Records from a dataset
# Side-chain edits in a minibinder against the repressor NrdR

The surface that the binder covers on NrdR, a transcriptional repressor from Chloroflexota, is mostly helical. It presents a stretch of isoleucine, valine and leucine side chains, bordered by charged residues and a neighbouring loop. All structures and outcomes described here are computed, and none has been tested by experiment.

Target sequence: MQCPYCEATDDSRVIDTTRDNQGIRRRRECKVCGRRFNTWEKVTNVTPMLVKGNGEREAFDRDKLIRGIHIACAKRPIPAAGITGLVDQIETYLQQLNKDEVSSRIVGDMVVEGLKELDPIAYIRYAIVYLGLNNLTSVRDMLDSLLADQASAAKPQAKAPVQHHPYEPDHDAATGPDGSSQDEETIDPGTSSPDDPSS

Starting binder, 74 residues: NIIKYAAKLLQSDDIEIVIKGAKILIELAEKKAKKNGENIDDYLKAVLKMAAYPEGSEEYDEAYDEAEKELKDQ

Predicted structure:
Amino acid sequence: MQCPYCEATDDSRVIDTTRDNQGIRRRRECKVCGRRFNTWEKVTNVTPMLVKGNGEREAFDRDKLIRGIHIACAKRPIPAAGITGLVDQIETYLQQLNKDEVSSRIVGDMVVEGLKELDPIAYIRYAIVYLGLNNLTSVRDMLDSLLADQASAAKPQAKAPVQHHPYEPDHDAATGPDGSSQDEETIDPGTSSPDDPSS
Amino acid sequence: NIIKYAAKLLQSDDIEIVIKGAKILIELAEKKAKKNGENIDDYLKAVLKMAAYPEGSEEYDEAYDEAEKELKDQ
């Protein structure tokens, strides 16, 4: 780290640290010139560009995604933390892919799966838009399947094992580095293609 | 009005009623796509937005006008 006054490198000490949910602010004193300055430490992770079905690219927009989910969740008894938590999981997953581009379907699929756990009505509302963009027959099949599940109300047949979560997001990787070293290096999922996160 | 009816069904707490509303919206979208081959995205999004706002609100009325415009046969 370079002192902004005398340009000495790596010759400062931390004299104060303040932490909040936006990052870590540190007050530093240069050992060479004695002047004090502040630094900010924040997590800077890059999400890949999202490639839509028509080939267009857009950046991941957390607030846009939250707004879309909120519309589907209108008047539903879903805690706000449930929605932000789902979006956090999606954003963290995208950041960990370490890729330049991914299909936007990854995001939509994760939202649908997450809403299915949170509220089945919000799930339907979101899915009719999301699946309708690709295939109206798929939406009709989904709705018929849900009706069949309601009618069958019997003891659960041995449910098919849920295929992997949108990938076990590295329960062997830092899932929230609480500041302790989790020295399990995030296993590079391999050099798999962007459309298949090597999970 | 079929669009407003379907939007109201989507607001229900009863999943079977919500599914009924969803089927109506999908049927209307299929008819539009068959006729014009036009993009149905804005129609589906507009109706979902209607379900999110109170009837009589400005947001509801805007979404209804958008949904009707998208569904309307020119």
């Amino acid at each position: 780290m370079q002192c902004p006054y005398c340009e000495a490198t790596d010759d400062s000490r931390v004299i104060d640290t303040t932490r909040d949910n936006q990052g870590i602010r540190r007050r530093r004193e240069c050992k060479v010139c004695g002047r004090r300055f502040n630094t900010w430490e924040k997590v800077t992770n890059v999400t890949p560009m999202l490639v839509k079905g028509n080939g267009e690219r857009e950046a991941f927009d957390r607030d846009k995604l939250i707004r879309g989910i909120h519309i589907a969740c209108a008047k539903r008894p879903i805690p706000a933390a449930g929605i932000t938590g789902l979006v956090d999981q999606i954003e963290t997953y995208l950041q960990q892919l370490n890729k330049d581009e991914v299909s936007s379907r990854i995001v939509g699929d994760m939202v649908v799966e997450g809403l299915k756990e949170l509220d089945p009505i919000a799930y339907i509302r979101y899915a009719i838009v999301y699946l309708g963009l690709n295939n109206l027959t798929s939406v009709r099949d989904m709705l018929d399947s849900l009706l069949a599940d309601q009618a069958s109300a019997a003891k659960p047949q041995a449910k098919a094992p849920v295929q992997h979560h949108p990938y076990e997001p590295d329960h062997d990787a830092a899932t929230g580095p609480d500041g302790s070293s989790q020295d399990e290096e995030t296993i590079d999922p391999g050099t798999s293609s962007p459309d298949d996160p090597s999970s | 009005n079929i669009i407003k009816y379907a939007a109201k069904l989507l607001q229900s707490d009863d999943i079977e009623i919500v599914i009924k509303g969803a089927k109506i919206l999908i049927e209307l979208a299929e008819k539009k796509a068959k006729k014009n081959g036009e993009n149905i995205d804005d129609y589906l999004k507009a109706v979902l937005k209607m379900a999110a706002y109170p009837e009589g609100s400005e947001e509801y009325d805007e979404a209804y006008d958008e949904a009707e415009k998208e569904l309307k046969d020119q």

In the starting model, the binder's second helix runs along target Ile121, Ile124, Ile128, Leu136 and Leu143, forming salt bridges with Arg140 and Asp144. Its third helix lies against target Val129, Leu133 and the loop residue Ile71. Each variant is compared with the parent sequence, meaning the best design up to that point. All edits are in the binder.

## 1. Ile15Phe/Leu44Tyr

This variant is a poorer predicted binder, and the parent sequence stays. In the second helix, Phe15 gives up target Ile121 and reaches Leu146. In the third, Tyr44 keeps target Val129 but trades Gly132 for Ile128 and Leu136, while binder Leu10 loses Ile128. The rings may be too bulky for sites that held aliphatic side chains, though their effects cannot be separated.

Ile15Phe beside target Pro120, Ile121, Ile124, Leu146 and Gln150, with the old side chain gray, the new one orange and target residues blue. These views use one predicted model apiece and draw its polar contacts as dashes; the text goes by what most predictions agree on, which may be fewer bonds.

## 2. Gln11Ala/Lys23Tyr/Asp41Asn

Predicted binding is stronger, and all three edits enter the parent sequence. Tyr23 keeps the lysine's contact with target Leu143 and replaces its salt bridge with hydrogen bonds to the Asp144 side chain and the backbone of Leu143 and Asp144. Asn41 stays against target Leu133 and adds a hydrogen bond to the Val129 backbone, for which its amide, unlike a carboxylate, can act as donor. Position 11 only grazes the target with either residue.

...

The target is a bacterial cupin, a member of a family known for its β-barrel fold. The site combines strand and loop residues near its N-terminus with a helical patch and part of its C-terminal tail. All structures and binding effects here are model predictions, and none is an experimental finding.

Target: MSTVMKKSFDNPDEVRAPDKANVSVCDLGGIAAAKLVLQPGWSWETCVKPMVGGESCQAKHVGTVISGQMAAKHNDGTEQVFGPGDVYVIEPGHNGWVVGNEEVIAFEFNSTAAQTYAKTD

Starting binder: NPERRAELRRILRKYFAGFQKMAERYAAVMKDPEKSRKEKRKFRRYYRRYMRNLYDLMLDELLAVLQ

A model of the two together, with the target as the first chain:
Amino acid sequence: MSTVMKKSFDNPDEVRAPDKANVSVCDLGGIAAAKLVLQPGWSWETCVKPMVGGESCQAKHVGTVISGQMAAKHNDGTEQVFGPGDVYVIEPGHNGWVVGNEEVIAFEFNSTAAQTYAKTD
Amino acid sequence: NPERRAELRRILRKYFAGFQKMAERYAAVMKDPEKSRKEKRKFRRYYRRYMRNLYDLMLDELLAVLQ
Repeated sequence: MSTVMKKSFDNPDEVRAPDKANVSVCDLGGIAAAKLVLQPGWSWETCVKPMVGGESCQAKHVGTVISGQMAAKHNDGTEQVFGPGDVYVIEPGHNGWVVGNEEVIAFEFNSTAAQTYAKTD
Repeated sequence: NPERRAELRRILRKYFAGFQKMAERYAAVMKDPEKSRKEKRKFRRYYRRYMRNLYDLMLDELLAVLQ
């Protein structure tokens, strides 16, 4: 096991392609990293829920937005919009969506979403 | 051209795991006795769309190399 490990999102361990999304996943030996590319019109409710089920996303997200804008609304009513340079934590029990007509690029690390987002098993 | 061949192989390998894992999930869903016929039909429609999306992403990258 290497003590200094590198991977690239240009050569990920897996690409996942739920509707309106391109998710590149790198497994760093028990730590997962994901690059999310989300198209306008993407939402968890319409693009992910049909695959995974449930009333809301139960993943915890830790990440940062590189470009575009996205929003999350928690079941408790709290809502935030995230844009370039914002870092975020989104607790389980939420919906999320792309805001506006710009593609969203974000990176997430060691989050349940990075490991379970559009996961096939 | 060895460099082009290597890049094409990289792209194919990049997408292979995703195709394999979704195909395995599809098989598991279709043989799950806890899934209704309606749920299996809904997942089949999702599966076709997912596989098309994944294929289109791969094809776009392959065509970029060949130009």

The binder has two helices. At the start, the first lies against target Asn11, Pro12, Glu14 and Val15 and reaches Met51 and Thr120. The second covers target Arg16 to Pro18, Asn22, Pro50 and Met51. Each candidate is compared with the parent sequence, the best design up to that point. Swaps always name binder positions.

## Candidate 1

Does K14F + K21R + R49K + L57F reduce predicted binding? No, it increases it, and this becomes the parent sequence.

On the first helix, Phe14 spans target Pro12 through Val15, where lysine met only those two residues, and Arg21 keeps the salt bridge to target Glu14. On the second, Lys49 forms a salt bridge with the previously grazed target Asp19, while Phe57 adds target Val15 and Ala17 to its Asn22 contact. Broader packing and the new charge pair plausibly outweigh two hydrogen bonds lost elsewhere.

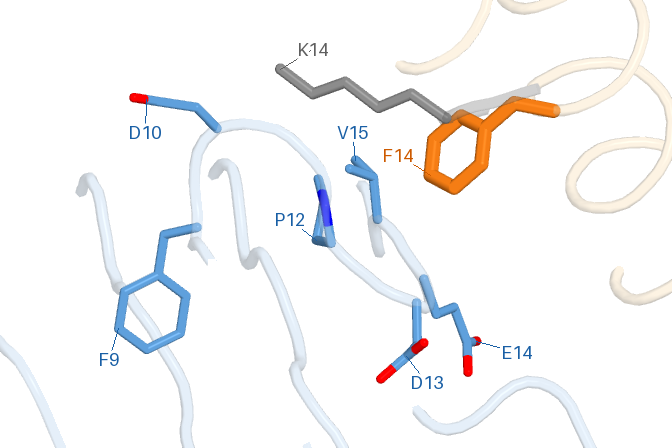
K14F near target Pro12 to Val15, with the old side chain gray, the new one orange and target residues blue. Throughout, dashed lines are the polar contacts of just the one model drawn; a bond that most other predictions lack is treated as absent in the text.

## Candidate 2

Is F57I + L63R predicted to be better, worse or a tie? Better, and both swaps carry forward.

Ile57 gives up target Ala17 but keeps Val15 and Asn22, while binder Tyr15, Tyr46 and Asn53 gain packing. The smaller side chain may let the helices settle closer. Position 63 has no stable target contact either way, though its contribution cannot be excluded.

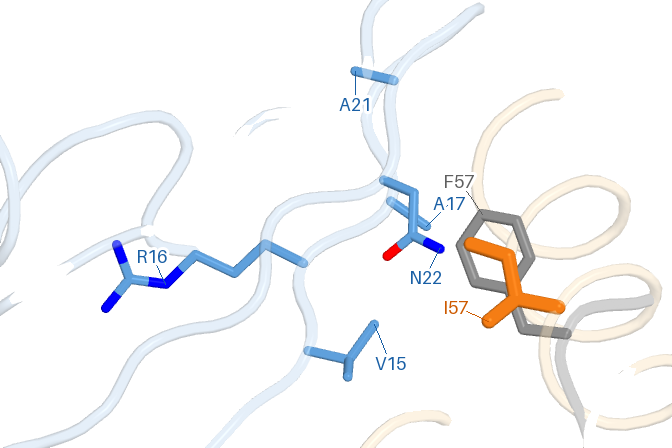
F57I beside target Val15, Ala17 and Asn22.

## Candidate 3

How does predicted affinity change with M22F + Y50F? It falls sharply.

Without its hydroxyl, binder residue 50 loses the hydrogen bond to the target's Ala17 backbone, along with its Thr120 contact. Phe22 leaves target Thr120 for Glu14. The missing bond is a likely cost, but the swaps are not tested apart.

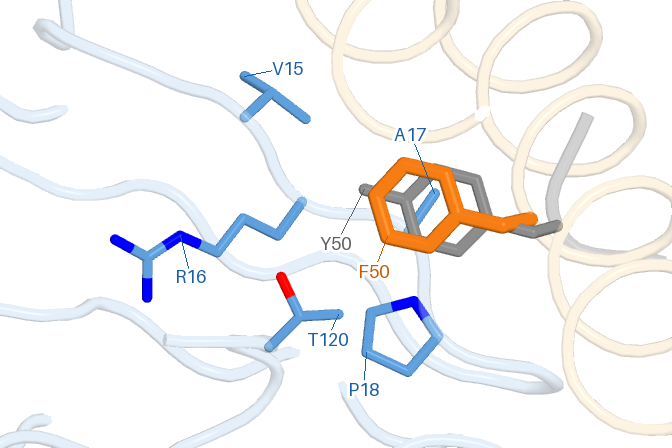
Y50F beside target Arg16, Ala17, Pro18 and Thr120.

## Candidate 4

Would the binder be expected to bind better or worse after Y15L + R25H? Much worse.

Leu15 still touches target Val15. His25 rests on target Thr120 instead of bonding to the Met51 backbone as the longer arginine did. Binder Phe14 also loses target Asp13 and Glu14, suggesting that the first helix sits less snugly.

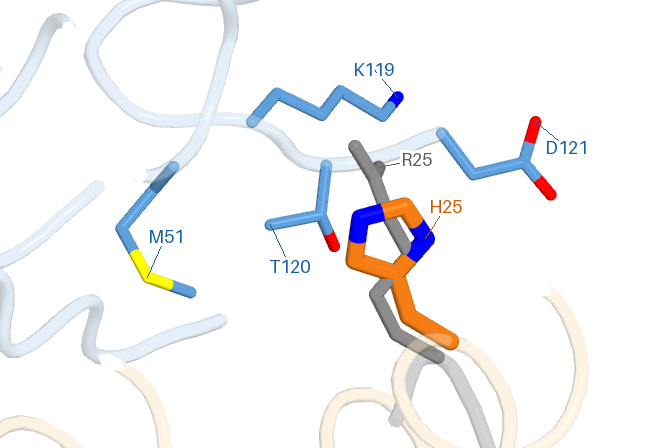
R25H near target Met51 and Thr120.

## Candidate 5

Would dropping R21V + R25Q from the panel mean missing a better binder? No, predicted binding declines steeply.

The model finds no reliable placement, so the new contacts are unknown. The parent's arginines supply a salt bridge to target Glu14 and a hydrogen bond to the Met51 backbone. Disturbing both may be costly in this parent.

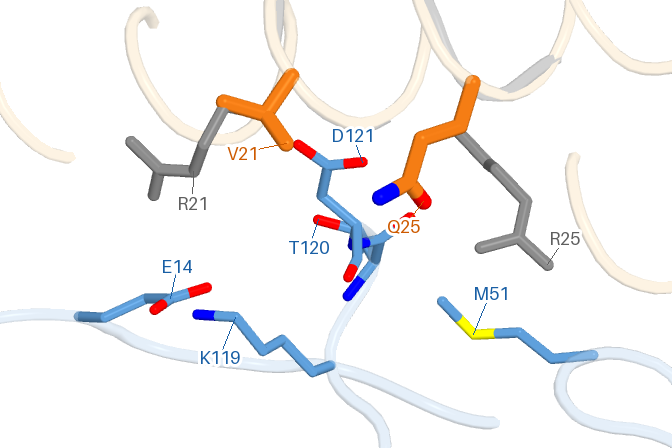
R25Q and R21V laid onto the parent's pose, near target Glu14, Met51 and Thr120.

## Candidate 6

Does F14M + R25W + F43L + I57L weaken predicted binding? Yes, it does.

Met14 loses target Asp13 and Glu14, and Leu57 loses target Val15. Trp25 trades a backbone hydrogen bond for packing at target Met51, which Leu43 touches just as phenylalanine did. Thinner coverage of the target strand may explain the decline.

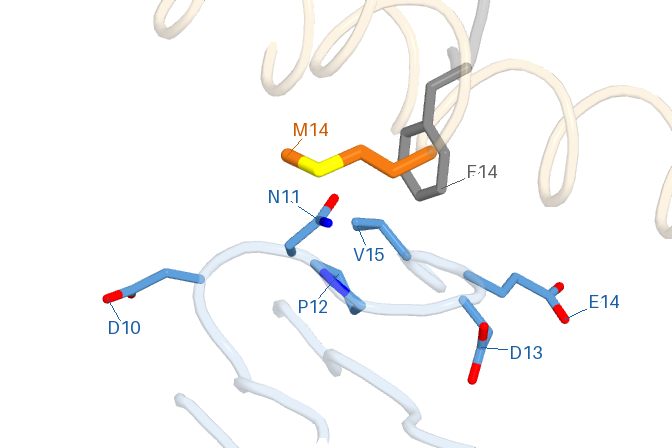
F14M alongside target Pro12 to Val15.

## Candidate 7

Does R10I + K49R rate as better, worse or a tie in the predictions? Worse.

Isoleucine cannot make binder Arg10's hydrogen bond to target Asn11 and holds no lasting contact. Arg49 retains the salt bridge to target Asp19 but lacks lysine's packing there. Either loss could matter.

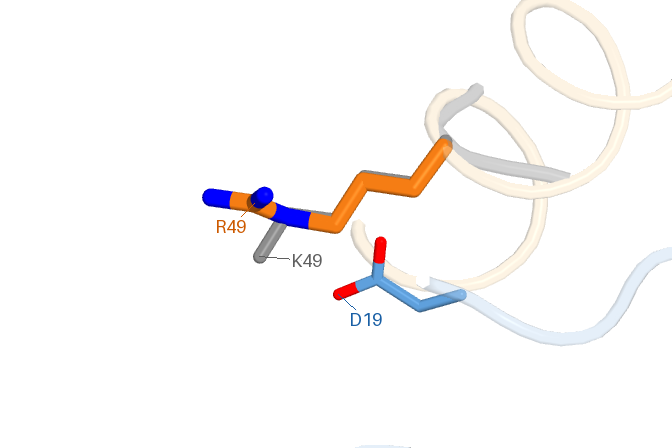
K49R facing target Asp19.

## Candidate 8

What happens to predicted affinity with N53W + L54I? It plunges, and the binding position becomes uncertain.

...

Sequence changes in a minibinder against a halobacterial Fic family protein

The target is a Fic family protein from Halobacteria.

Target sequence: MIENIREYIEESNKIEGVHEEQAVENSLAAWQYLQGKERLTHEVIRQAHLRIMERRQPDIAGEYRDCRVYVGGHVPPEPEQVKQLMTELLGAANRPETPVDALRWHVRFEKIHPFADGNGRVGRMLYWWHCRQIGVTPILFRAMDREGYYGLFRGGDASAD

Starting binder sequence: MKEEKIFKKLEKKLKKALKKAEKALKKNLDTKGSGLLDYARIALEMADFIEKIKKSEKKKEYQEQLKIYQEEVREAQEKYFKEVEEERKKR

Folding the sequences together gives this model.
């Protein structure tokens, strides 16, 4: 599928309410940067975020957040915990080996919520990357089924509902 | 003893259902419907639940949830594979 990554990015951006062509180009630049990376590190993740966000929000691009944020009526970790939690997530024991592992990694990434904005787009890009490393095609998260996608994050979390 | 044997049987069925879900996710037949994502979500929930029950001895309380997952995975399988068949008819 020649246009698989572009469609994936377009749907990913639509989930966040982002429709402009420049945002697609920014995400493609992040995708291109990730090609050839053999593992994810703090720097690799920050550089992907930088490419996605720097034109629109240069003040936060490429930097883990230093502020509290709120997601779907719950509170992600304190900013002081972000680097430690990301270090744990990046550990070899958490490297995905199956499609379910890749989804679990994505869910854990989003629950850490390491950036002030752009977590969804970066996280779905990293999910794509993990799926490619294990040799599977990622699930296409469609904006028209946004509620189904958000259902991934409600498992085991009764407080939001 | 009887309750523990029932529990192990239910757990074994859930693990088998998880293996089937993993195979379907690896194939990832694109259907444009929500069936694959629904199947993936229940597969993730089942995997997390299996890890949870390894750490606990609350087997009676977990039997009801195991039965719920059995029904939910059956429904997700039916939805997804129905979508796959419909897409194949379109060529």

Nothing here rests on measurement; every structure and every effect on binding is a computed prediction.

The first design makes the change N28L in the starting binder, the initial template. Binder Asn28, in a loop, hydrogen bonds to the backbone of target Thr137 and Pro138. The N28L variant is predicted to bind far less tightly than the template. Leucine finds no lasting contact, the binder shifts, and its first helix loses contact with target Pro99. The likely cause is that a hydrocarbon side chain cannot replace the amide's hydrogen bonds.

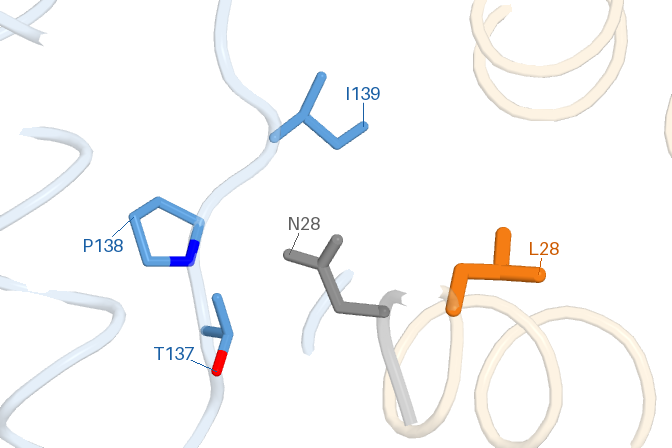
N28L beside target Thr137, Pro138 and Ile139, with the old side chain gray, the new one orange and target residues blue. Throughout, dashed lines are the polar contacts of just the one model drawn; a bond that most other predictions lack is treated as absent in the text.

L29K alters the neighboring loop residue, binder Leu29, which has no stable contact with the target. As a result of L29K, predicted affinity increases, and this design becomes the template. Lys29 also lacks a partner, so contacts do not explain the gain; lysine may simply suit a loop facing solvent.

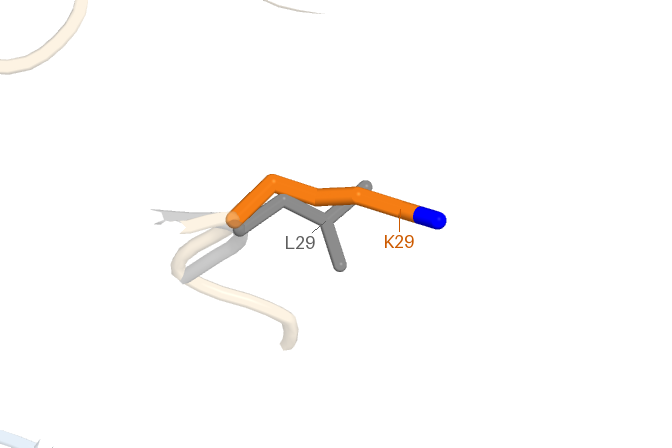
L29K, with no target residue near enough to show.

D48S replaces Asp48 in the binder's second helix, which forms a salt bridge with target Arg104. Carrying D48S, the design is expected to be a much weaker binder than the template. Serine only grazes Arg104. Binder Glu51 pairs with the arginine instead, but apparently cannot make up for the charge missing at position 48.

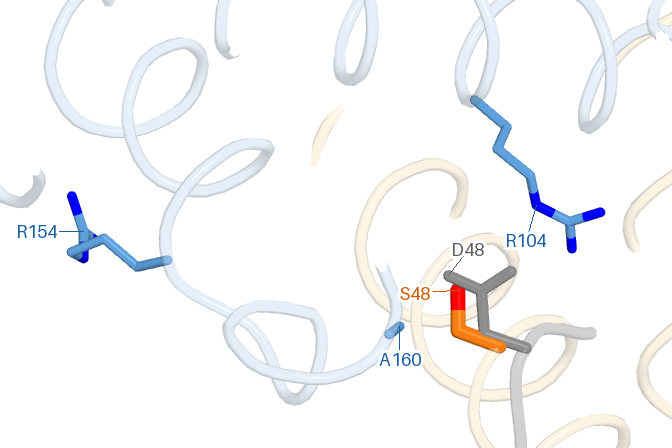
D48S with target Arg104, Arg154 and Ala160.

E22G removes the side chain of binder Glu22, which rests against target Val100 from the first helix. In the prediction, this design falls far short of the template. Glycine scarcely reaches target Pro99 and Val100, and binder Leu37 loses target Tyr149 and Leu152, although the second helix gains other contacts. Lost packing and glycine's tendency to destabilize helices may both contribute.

### Your objective
Given the records above, return exactly the lines starting at the line containing "K49R facing target Asp19." and ending at the line containing "What happens to", including both.

### Solution to this exercise
K49R facing target Asp19.

## Candidate 8

What happens to predicted affinity with N53W + L54I? It plunges, and the binding position becomes uncertain.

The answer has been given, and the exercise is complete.